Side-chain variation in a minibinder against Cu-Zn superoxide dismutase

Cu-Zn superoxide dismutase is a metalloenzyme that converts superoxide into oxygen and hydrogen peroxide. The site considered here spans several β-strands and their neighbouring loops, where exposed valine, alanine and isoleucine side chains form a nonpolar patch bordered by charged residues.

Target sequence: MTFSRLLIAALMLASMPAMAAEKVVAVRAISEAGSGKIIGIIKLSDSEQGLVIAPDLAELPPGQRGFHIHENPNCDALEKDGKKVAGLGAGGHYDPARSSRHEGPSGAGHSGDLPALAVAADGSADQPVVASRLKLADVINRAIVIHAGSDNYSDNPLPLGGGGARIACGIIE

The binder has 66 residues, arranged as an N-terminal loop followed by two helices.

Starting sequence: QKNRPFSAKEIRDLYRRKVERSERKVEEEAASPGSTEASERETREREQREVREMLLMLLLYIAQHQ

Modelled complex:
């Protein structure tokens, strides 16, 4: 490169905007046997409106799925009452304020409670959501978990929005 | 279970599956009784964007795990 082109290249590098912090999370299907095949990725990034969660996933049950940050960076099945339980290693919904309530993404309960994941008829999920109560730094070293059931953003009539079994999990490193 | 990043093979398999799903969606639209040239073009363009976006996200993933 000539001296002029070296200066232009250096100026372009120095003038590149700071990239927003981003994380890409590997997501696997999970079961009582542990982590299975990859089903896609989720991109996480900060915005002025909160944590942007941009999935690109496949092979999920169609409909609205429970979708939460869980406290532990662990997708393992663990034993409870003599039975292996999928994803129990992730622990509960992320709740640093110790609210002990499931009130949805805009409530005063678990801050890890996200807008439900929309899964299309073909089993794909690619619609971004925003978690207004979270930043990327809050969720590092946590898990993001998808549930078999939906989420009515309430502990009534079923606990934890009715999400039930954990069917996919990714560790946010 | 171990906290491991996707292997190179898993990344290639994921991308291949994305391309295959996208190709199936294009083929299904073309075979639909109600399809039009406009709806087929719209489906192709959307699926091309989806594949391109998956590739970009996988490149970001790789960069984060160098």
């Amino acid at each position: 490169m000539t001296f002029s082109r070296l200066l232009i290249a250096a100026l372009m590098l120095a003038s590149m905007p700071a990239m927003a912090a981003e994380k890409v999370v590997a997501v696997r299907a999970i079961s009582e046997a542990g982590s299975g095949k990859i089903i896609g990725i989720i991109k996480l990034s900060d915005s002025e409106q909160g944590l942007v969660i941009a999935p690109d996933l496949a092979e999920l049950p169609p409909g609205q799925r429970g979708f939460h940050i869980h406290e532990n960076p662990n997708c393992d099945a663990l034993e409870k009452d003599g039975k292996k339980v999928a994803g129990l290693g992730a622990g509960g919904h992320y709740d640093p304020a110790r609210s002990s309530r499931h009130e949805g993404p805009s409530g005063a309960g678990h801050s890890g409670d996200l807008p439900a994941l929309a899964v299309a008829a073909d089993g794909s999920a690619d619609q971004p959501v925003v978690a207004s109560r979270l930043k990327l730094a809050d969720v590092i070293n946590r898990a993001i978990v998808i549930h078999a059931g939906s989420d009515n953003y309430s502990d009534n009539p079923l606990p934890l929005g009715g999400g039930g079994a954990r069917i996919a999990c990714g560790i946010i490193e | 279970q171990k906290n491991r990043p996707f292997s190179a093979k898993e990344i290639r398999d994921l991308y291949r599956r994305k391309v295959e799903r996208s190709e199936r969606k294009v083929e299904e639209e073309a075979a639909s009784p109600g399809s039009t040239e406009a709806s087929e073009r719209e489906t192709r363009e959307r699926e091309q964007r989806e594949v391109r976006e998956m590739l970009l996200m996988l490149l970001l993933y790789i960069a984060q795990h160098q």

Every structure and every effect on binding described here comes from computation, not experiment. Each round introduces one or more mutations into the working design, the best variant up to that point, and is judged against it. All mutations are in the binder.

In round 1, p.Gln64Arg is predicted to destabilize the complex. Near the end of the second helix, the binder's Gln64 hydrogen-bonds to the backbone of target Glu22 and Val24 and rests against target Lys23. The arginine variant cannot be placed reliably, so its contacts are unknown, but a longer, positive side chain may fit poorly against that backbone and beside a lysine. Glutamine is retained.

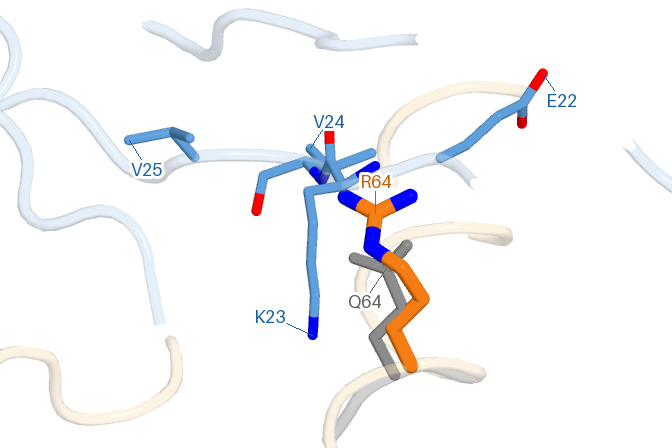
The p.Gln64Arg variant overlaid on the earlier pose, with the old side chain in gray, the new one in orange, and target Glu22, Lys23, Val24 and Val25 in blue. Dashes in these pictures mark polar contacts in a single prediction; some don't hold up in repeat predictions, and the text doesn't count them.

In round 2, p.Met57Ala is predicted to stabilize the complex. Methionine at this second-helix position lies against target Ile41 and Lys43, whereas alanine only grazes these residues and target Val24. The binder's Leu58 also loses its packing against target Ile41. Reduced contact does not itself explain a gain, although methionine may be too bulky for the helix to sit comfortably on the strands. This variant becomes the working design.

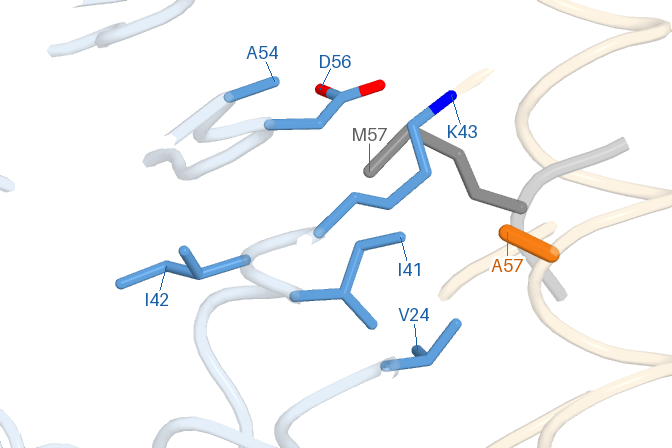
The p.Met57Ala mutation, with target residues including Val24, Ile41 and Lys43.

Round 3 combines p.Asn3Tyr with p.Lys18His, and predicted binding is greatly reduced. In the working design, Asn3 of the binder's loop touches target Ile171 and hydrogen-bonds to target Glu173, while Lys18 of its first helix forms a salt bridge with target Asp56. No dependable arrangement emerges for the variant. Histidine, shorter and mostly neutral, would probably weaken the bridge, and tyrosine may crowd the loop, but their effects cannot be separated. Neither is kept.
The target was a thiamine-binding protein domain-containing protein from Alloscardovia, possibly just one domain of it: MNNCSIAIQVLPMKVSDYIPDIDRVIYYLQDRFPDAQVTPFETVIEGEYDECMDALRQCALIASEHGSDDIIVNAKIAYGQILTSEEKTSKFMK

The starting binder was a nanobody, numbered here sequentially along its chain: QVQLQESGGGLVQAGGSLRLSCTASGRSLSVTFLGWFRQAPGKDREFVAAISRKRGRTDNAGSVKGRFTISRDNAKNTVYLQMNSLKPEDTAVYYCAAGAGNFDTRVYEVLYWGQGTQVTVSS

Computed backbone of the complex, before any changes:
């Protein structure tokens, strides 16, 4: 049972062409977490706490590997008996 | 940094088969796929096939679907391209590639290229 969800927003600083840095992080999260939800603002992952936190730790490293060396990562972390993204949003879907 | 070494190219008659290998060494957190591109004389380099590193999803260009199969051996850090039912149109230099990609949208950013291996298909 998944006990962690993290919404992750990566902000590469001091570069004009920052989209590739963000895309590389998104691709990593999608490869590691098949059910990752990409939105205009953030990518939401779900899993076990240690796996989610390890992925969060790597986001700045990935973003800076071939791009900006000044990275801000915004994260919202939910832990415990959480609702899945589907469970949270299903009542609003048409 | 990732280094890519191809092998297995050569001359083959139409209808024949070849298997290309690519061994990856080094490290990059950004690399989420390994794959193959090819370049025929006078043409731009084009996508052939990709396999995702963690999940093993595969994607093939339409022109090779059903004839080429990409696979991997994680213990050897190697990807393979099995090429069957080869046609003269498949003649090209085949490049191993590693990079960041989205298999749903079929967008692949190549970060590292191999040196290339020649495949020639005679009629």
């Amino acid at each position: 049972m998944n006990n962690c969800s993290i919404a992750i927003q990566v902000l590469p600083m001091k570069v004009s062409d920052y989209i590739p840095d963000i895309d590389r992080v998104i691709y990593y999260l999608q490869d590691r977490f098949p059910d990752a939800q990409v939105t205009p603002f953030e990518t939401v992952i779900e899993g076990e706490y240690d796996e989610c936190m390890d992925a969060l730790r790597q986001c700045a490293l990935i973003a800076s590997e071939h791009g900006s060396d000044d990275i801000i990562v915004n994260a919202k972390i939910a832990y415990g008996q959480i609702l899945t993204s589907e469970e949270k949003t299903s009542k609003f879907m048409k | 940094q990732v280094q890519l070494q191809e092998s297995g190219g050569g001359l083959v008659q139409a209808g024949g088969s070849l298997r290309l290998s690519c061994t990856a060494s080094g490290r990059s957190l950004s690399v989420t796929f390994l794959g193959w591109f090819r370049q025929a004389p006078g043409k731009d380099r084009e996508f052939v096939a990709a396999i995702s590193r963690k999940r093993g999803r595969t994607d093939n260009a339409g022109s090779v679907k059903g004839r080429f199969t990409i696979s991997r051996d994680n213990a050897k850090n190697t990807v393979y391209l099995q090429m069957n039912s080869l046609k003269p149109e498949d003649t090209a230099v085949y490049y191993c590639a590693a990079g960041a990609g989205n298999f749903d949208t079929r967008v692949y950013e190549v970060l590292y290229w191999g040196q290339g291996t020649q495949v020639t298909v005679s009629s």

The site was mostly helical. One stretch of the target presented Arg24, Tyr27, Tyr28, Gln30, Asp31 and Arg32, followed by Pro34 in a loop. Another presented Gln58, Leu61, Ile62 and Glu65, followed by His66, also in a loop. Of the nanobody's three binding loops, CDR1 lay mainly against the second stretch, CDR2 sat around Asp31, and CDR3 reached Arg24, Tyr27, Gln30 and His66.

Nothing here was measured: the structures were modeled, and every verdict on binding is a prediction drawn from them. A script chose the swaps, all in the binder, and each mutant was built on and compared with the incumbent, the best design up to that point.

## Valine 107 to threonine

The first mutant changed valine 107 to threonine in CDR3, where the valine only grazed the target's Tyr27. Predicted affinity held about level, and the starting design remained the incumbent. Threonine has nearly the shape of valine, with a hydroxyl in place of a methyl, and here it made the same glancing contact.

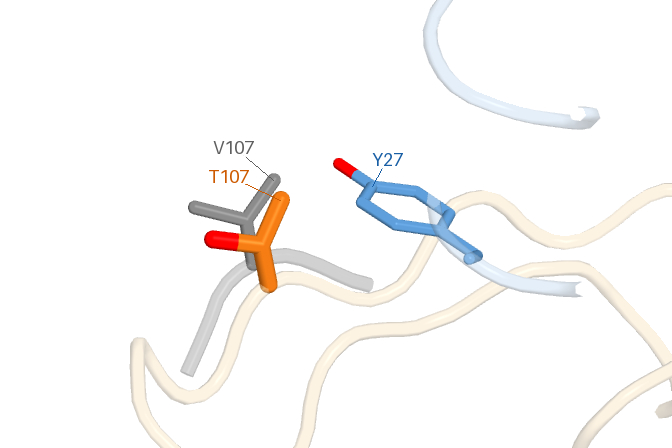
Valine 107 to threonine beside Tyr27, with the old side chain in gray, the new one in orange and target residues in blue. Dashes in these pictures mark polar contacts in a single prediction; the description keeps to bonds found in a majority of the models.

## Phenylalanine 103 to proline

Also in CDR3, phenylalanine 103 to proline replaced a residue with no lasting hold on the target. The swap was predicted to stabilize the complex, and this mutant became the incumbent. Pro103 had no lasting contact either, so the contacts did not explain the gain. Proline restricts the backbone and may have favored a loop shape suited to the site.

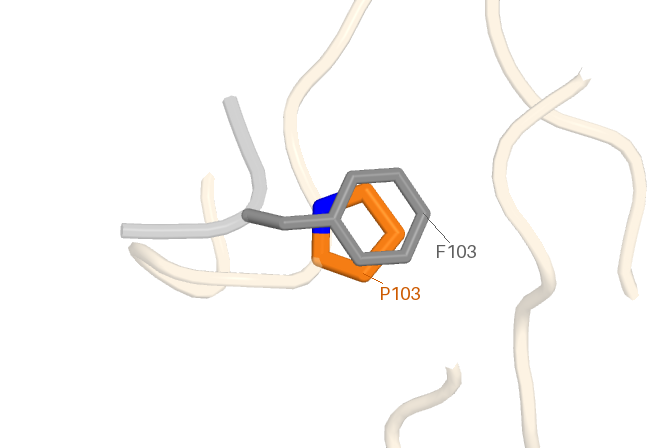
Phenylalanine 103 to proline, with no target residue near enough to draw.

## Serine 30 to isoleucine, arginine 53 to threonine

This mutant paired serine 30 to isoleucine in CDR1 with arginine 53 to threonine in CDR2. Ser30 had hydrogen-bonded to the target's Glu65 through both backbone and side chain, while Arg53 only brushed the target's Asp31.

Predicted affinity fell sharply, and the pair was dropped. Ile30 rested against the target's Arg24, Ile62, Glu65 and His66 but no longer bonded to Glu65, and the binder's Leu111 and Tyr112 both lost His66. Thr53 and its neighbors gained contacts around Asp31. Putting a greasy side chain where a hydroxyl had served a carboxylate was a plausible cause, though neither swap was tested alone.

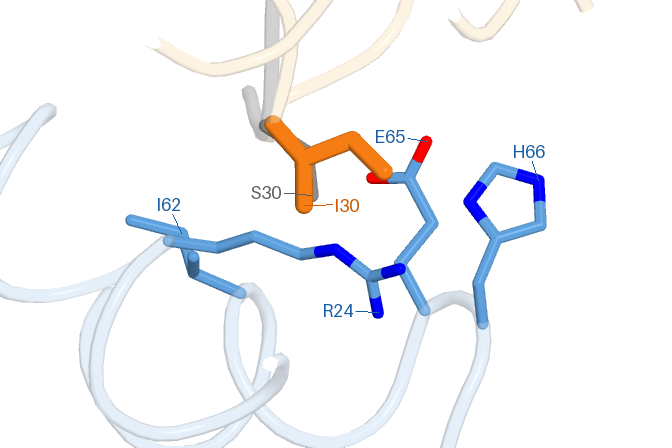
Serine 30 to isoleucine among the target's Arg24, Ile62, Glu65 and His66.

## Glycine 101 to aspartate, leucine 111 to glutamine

What is expected => Copy out each line from the preceding entries that mentions the word "only".

Response to this task =>
In round 2, p.Met57Ala is predicted to stabilize the complex. Methionine at this second-helix position lies against target Ile41 and Lys43, whereas alanine only grazes these residues and target Val24. The binder's Leu58 also loses its packing against target Ile41. Reduced contact does not itself explain a gain, although methionine may be too bulky for the helix to sit comfortably on the strands. This variant becomes the working design.
The first mutant changed valine 107 to threonine in CDR3, where the valine only grazed the target's Tyr27. Predicted affinity held about level, and the starting design remained the incumbent. Threonine has nearly the shape of valine, with a hydroxyl in place of a methyl, and here it made the same glancing contact.
This mutant paired serine 30 to isoleucine in CDR1 with arginine 53 to threonine in CDR2. Ser30 had hydrogen-bonded to the target's Glu65 through both backbone and side chain, while Arg53 only brushed the target's Asp31.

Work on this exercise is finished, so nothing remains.